Exercise: Filter the entries down to the lines containing "panel", and copy those lines.

═══ Data provided ═══

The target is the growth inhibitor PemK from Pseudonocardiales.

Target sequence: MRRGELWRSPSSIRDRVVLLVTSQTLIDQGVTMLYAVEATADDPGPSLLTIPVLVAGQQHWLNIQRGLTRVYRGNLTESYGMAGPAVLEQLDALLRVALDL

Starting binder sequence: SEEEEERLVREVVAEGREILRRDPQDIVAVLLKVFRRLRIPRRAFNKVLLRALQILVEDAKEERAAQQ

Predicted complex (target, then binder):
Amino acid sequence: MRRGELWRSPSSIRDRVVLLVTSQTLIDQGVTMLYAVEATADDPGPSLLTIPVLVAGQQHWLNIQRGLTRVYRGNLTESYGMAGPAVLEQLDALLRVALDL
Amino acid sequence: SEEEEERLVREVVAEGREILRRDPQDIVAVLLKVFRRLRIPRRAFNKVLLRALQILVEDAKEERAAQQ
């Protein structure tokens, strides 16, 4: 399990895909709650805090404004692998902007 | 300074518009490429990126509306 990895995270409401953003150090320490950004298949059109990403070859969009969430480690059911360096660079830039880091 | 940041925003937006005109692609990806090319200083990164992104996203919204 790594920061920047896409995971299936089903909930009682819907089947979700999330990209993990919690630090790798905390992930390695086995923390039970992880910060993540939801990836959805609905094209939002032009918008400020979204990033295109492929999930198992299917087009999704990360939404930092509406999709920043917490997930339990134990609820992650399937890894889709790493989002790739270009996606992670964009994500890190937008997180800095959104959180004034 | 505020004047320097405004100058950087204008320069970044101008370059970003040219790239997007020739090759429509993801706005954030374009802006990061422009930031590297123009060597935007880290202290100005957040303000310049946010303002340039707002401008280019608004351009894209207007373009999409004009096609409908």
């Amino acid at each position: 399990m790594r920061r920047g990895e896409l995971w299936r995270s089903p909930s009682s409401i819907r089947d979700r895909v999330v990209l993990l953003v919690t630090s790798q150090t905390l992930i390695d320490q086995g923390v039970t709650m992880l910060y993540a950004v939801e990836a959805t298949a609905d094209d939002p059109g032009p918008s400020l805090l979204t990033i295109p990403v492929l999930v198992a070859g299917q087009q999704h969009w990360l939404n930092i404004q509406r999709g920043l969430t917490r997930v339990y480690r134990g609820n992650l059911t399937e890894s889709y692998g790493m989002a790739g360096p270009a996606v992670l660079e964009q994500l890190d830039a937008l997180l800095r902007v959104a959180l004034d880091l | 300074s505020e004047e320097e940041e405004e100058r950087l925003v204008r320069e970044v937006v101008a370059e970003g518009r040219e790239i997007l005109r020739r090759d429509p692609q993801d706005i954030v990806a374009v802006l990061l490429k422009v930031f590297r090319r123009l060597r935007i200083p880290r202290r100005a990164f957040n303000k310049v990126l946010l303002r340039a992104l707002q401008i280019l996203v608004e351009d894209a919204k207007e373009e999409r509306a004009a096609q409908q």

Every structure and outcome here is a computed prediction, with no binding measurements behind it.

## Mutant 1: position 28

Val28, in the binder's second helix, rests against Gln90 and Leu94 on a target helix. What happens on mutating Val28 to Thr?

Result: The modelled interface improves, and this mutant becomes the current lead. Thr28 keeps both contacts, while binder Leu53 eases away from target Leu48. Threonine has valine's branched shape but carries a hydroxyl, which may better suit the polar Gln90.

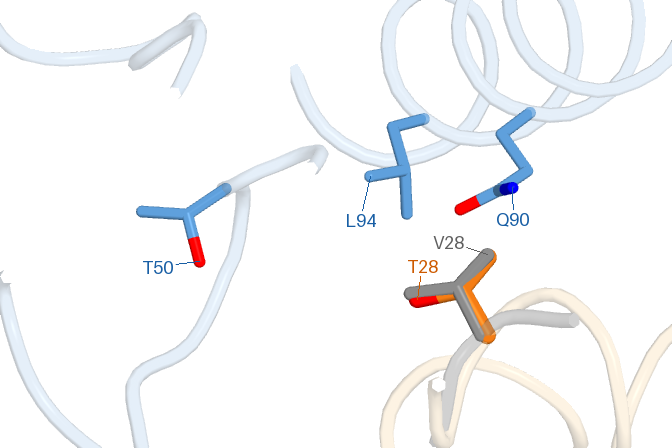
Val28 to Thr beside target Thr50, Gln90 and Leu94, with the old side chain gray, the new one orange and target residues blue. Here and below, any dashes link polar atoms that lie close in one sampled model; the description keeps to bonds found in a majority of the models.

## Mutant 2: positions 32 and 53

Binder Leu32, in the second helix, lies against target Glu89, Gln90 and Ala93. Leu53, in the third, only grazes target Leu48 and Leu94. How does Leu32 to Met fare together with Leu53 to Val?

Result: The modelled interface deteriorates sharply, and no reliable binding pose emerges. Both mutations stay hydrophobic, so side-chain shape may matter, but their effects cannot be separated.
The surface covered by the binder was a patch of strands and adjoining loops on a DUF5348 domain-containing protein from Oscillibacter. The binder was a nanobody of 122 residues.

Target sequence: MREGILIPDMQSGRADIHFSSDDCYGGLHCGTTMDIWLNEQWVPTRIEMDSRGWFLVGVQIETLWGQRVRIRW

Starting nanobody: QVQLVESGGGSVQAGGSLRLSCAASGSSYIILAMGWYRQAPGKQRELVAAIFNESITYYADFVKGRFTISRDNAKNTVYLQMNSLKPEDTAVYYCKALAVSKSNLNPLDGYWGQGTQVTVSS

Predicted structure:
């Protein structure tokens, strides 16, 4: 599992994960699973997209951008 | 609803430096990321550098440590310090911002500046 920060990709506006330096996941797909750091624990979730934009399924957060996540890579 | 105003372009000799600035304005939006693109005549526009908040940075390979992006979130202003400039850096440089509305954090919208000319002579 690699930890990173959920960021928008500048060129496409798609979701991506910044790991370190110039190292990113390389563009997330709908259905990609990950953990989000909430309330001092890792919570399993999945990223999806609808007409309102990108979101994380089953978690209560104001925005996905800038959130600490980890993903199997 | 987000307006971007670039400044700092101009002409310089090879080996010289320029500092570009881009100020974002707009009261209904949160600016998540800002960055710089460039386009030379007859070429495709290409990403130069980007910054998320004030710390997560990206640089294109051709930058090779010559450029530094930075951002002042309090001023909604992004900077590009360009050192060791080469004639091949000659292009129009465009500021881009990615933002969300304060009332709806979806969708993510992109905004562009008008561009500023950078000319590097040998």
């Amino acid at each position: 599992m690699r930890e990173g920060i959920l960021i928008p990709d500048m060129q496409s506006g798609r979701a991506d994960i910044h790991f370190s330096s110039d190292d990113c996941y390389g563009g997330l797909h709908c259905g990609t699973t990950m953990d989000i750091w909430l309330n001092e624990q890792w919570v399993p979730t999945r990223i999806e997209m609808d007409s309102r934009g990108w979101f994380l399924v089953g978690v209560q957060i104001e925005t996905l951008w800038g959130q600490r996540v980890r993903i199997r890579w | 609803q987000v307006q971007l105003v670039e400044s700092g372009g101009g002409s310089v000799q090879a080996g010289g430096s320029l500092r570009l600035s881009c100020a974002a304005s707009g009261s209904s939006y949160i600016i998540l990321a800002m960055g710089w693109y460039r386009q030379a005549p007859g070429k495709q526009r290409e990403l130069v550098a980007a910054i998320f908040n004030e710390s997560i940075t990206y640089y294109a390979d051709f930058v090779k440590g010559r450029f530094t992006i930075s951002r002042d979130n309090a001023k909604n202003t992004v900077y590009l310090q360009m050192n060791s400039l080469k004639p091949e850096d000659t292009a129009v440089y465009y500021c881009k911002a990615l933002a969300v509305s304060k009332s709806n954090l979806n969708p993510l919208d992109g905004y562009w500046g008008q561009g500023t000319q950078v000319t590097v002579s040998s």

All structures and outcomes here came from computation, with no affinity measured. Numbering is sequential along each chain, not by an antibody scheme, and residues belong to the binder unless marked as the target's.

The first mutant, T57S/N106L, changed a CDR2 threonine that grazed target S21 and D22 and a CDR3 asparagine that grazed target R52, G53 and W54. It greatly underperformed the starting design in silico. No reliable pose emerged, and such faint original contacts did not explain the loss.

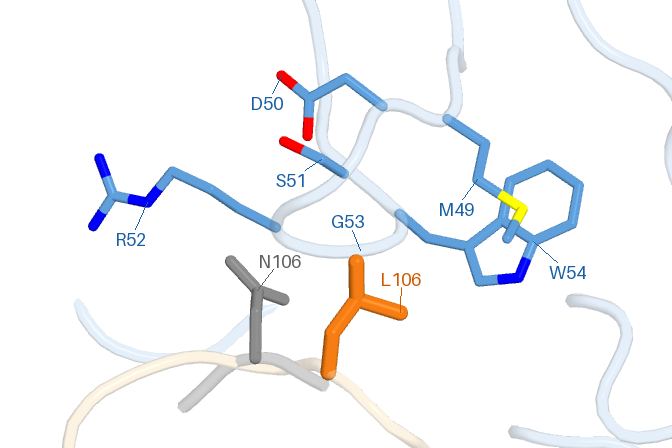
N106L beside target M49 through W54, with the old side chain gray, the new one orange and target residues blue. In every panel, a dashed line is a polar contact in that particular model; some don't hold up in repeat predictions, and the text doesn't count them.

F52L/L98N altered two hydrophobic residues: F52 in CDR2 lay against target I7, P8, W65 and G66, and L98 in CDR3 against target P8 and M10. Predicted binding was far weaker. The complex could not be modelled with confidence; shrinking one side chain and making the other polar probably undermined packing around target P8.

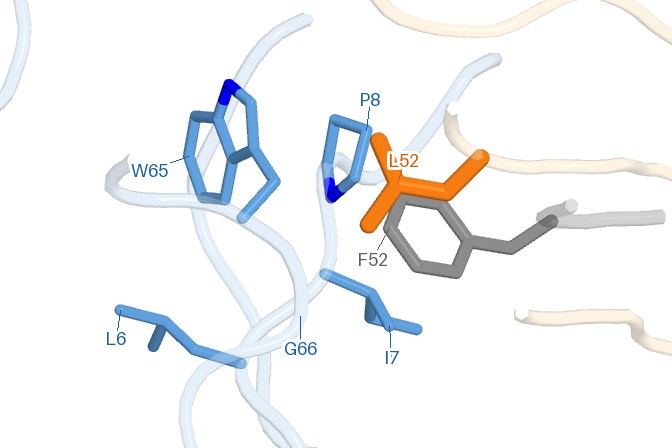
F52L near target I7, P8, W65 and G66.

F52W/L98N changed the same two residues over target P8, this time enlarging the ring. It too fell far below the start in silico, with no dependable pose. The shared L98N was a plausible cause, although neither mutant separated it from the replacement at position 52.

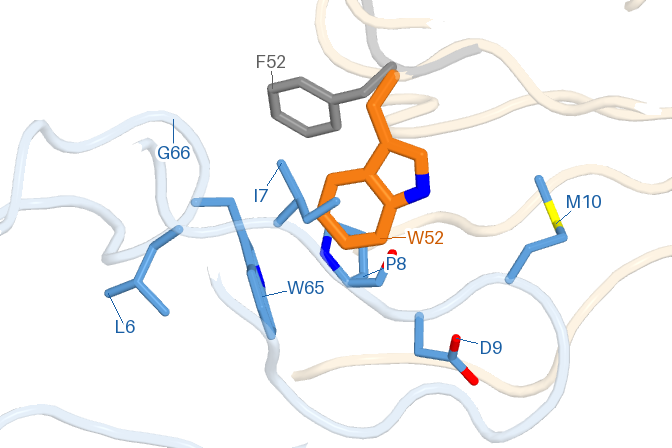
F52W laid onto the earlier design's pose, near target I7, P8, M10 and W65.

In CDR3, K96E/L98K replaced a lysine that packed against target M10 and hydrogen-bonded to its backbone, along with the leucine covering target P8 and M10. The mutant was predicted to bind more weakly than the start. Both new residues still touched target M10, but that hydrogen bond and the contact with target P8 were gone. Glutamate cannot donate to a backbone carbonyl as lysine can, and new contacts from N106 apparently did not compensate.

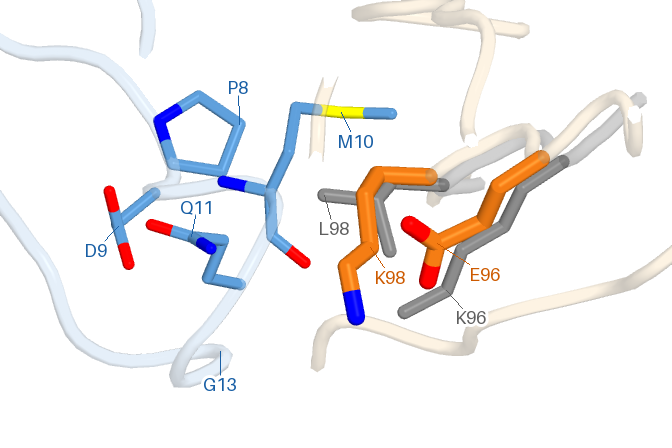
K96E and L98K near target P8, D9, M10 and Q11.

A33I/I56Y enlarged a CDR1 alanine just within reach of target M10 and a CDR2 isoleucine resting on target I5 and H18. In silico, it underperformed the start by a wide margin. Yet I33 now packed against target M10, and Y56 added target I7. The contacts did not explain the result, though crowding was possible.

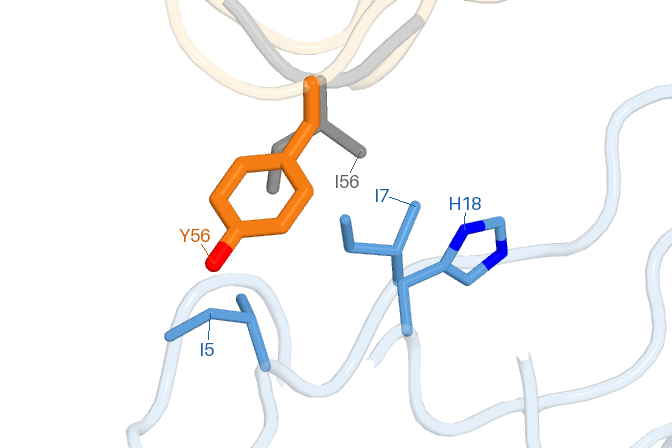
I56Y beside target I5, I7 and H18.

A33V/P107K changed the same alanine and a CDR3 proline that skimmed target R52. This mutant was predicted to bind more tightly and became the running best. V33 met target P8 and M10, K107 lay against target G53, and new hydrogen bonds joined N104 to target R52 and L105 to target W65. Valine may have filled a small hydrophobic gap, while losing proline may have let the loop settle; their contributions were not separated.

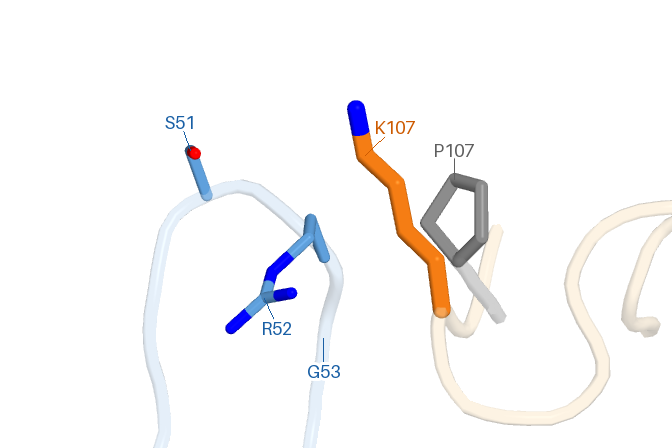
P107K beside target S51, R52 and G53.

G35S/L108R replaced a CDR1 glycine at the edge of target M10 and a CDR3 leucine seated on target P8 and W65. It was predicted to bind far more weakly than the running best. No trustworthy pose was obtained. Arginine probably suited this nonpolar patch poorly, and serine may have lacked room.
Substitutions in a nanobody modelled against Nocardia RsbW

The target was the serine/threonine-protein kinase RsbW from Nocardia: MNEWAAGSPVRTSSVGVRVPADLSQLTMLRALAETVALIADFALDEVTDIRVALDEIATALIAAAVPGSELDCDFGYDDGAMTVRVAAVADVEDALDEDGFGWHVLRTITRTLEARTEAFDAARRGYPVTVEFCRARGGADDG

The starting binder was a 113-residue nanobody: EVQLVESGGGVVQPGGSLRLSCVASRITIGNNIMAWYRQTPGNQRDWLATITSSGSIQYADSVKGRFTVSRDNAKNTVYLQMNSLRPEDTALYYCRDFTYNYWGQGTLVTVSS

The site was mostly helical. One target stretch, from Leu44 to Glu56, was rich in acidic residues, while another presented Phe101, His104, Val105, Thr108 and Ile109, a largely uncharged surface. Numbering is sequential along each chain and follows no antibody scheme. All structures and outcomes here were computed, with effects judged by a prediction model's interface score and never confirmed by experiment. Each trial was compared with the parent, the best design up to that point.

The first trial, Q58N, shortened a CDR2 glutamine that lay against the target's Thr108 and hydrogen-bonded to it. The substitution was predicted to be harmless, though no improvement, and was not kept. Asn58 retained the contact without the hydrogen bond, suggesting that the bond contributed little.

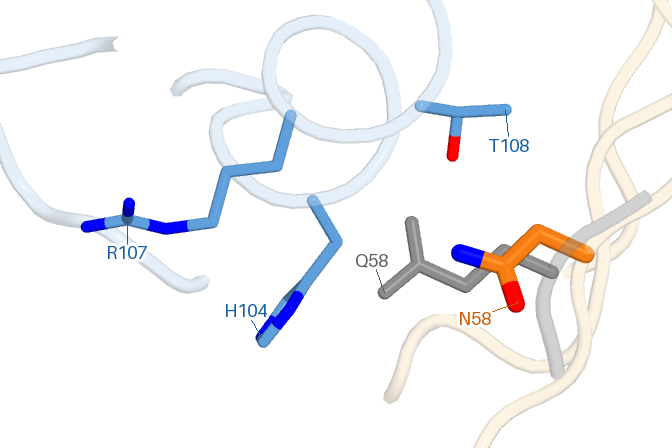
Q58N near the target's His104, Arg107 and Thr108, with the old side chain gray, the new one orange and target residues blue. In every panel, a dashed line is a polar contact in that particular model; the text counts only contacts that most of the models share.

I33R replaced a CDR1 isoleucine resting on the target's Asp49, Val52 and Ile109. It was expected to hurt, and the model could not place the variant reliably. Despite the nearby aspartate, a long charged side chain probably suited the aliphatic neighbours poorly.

═══

Solution to this task:
N106L beside target M49 through W54, with the old side chain gray, the new one orange and target residues blue. In every panel, a dashed line is a polar contact in that particular model; some don't hold up in repeat predictions, and the text doesn't count them.
Q58N near the target's His104, Arg107 and Thr108, with the old side chain gray, the new one orange and target residues blue. In every panel, a dashed line is a polar contact in that particular model; the text counts only contacts that most of the models share.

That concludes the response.